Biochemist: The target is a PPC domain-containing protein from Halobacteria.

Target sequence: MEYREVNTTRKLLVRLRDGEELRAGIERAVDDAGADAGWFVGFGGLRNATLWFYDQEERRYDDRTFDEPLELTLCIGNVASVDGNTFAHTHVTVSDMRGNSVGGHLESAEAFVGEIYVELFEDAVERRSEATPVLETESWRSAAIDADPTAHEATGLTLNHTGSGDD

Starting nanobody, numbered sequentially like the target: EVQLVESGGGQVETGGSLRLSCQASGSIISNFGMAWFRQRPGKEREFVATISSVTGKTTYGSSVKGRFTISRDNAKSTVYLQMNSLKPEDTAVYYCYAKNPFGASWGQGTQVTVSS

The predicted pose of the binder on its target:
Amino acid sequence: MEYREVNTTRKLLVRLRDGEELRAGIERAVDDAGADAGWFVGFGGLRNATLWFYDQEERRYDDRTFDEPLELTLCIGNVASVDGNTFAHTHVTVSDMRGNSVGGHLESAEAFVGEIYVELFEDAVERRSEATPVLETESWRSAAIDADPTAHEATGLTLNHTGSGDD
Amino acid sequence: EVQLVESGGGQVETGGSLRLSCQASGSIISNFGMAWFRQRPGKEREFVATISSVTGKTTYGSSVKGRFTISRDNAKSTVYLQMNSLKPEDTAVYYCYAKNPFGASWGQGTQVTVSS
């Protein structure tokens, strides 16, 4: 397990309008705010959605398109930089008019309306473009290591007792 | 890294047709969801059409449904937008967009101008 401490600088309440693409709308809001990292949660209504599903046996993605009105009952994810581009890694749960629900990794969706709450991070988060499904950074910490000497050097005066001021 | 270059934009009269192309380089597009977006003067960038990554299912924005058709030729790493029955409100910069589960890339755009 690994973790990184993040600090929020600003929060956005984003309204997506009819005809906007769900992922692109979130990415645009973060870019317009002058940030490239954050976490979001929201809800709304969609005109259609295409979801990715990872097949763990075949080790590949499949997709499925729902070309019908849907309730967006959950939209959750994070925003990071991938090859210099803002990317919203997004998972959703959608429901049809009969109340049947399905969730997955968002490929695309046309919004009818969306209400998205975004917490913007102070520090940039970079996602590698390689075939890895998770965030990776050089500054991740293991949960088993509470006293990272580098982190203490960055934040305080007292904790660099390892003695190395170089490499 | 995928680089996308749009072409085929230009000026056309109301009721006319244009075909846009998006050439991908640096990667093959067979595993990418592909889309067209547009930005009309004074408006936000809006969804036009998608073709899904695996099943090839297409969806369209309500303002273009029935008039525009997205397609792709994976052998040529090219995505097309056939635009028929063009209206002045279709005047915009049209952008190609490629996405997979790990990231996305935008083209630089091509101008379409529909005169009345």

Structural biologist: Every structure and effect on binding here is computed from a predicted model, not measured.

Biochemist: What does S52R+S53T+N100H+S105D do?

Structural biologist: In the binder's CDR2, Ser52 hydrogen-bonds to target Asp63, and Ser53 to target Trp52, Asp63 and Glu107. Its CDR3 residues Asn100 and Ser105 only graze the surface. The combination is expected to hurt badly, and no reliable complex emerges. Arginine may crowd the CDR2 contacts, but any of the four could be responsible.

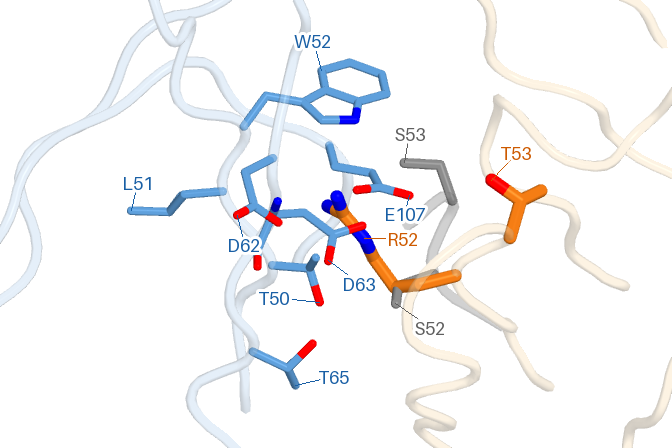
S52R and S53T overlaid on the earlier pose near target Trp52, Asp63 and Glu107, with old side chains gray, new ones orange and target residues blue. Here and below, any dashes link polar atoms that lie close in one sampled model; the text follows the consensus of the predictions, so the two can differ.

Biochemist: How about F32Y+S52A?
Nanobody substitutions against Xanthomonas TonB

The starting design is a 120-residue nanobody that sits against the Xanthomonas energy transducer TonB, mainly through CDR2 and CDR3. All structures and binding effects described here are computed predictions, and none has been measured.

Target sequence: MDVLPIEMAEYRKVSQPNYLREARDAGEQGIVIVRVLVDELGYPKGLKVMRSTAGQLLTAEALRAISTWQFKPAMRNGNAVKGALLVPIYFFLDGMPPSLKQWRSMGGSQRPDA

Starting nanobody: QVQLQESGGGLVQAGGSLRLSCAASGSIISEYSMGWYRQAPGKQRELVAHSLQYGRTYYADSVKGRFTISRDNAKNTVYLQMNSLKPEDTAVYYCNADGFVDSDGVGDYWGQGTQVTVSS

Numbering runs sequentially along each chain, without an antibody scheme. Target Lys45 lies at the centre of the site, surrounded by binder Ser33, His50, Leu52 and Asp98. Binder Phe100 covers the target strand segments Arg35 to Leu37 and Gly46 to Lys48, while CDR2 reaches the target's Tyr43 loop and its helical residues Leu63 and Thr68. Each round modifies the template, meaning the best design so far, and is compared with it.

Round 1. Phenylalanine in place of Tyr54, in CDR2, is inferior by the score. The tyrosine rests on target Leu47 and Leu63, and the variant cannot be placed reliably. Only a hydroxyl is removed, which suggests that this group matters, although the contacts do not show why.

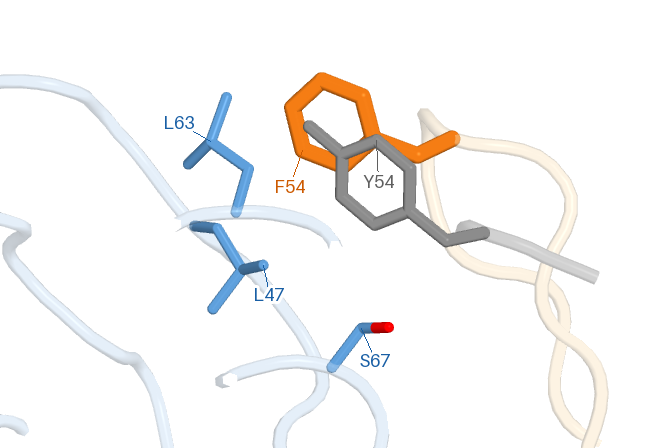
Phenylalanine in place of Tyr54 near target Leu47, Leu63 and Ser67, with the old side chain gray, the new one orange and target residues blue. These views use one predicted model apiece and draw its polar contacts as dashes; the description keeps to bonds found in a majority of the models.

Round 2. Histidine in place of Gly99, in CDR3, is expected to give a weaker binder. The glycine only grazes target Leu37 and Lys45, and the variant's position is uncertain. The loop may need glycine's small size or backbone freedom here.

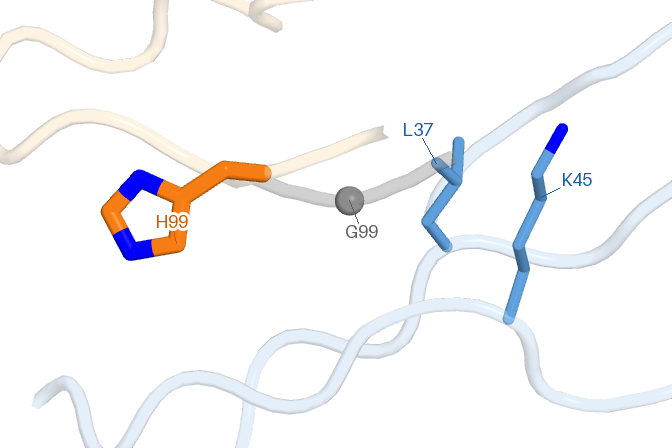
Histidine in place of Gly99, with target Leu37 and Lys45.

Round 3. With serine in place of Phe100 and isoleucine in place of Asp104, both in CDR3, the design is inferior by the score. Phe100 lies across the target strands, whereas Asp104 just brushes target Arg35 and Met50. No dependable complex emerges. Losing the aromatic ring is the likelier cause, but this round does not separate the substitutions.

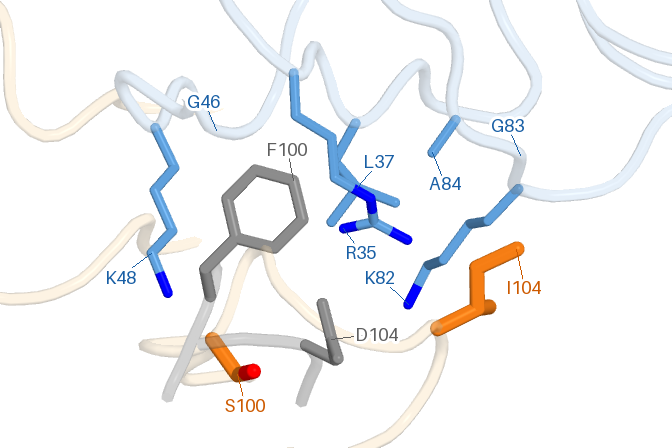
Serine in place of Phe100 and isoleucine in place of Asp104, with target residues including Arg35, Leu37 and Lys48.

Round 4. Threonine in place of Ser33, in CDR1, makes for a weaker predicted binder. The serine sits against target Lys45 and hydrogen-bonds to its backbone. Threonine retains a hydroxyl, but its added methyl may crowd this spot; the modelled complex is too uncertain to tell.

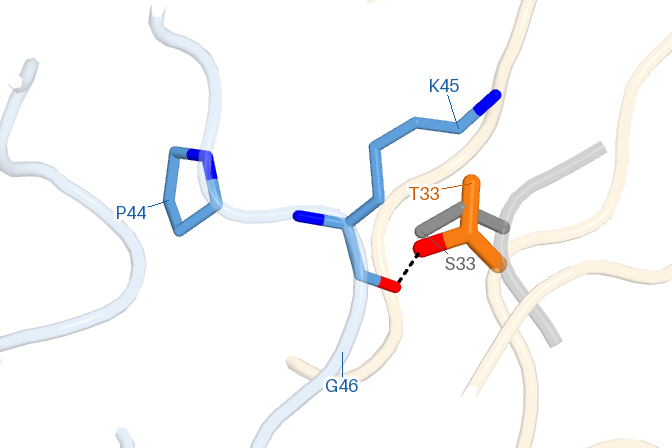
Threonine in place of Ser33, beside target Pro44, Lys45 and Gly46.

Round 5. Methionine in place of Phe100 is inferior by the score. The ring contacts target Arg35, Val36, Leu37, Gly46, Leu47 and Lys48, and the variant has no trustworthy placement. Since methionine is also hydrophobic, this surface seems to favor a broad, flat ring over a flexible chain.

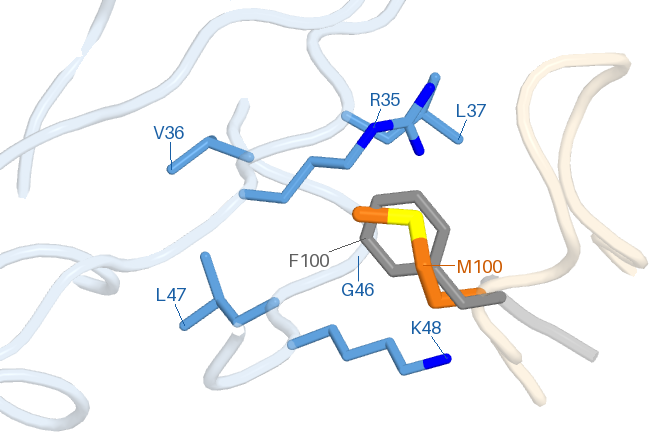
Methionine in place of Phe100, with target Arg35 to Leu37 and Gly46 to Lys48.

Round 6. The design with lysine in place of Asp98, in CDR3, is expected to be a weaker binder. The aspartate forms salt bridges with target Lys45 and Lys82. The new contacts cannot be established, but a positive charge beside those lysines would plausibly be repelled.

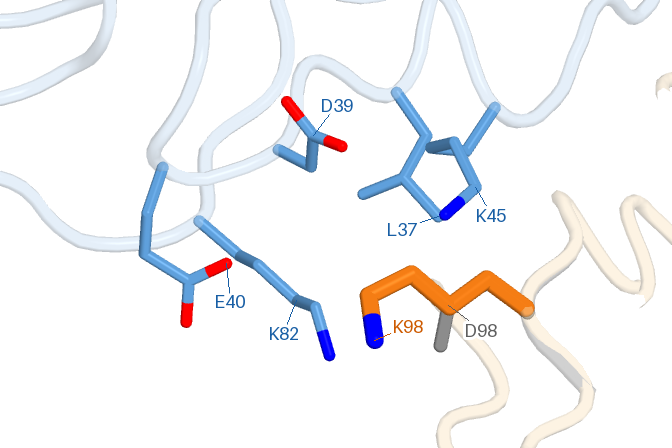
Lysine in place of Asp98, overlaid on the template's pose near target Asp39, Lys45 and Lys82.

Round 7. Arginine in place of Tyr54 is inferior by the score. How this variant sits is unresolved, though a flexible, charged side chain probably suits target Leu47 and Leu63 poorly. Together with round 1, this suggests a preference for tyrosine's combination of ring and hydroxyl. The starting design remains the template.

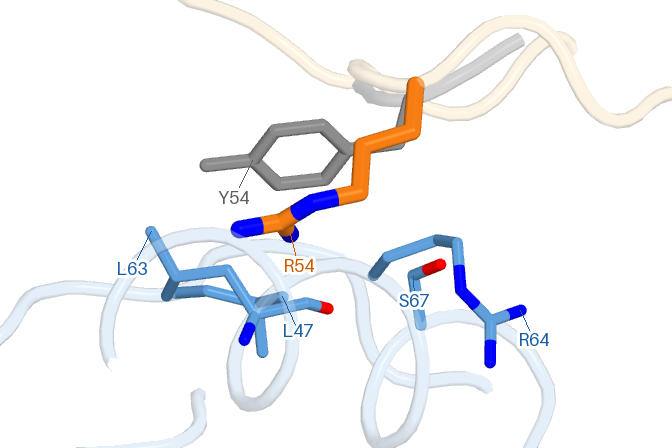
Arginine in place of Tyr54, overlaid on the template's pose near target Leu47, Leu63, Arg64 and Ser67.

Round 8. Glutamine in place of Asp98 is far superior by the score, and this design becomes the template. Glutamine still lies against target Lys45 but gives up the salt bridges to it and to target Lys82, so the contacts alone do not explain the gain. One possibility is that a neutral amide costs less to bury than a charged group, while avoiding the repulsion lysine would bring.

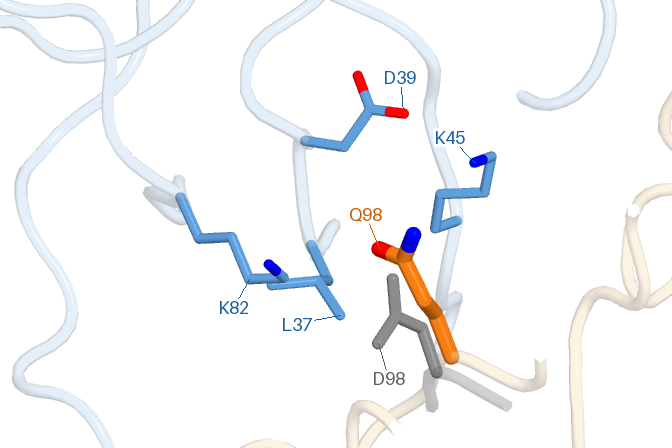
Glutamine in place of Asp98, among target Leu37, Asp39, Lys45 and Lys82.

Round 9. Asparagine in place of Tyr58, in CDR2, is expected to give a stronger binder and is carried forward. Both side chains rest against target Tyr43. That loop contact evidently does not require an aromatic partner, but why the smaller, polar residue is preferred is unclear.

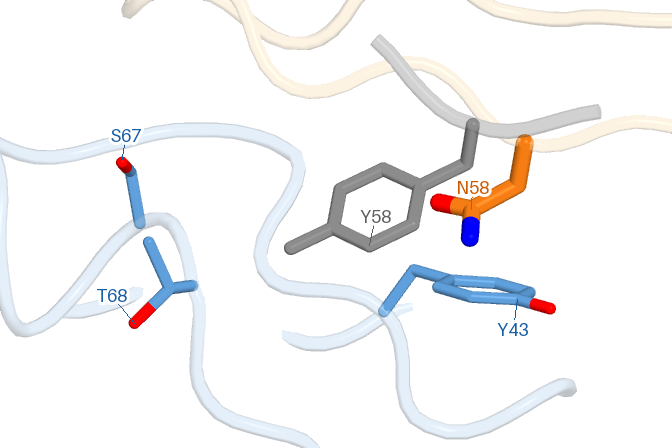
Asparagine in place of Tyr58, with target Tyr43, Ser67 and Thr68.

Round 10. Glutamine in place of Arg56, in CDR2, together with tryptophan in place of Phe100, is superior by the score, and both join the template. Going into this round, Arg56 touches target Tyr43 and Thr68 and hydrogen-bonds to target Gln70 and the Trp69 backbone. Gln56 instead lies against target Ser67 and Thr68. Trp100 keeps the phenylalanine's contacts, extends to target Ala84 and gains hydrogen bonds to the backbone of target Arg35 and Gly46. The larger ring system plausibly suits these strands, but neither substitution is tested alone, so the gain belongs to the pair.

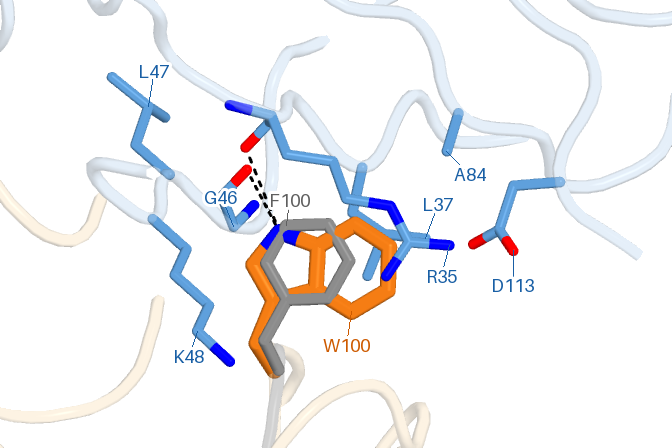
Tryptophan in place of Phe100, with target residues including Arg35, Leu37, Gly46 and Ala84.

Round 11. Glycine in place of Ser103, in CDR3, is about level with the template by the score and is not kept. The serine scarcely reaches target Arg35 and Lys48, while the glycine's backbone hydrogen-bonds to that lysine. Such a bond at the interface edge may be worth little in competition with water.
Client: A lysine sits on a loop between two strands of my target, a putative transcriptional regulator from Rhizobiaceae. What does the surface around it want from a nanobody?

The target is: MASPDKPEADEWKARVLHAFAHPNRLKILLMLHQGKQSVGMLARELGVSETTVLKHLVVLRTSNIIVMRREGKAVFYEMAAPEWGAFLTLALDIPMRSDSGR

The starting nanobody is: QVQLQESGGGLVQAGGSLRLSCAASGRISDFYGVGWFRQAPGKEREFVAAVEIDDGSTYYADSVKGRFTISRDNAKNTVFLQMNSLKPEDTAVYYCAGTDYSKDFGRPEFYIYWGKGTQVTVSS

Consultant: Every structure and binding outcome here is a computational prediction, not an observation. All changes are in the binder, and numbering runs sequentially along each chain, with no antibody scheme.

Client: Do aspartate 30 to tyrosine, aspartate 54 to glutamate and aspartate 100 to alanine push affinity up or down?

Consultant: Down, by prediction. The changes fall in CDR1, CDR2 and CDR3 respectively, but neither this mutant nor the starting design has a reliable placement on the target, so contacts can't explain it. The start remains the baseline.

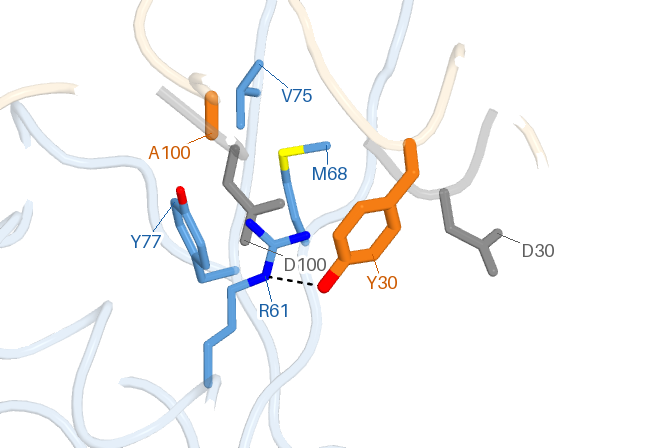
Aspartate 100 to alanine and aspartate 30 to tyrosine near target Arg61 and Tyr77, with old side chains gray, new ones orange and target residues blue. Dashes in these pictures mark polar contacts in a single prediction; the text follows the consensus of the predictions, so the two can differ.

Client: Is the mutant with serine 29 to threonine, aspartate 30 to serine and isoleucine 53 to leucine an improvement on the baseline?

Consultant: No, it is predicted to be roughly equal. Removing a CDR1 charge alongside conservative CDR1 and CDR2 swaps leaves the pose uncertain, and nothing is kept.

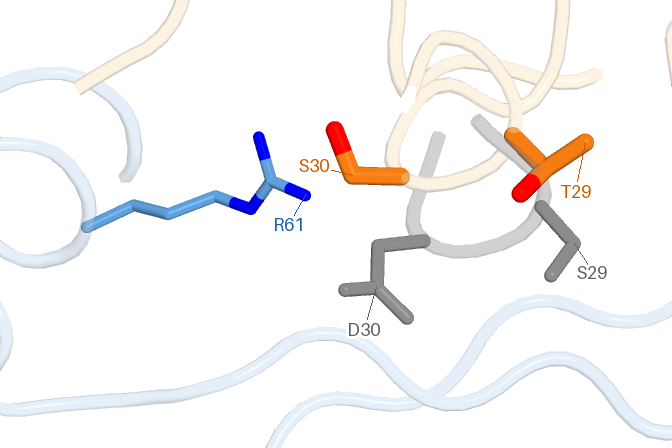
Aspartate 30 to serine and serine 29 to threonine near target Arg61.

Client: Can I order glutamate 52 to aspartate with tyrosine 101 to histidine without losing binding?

* * * *

> **WORK REQUIRED**
Take the lines above starting at the one containing "Round 9. Asparagine" and ending at the one containing "Round 10. Glutamine", and print them again exactly, without pictures.

> **EXERCISE ANSWER**
Round 9. Asparagine in place of Tyr58, in CDR2, is expected to give a stronger binder and is carried forward. Both side chains rest against target Tyr43. That loop contact evidently does not require an aromatic partner, but why the smaller, polar residue is preferred is unclear.

Asparagine in place of Tyr58, with target Tyr43, Ser67 and Thr68.

Round 10. Glutamine in place of Arg56, in CDR2, together with tryptophan in place of Phe100, is superior by the score, and both join the template. Going into this round, Arg56 touches target Tyr43 and Thr68 and hydrogen-bonds to target Gln70 and the Trp69 backbone. Gln56 instead lies against target Ser67 and Thr68. Trp100 keeps the phenylalanine's contacts, extends to target Ala84 and gains hydrogen bonds to the backbone of target Arg35 and Gly46. The larger ring system plausibly suits these strands, but neither substitution is tested alone, so the gain belongs to the pair.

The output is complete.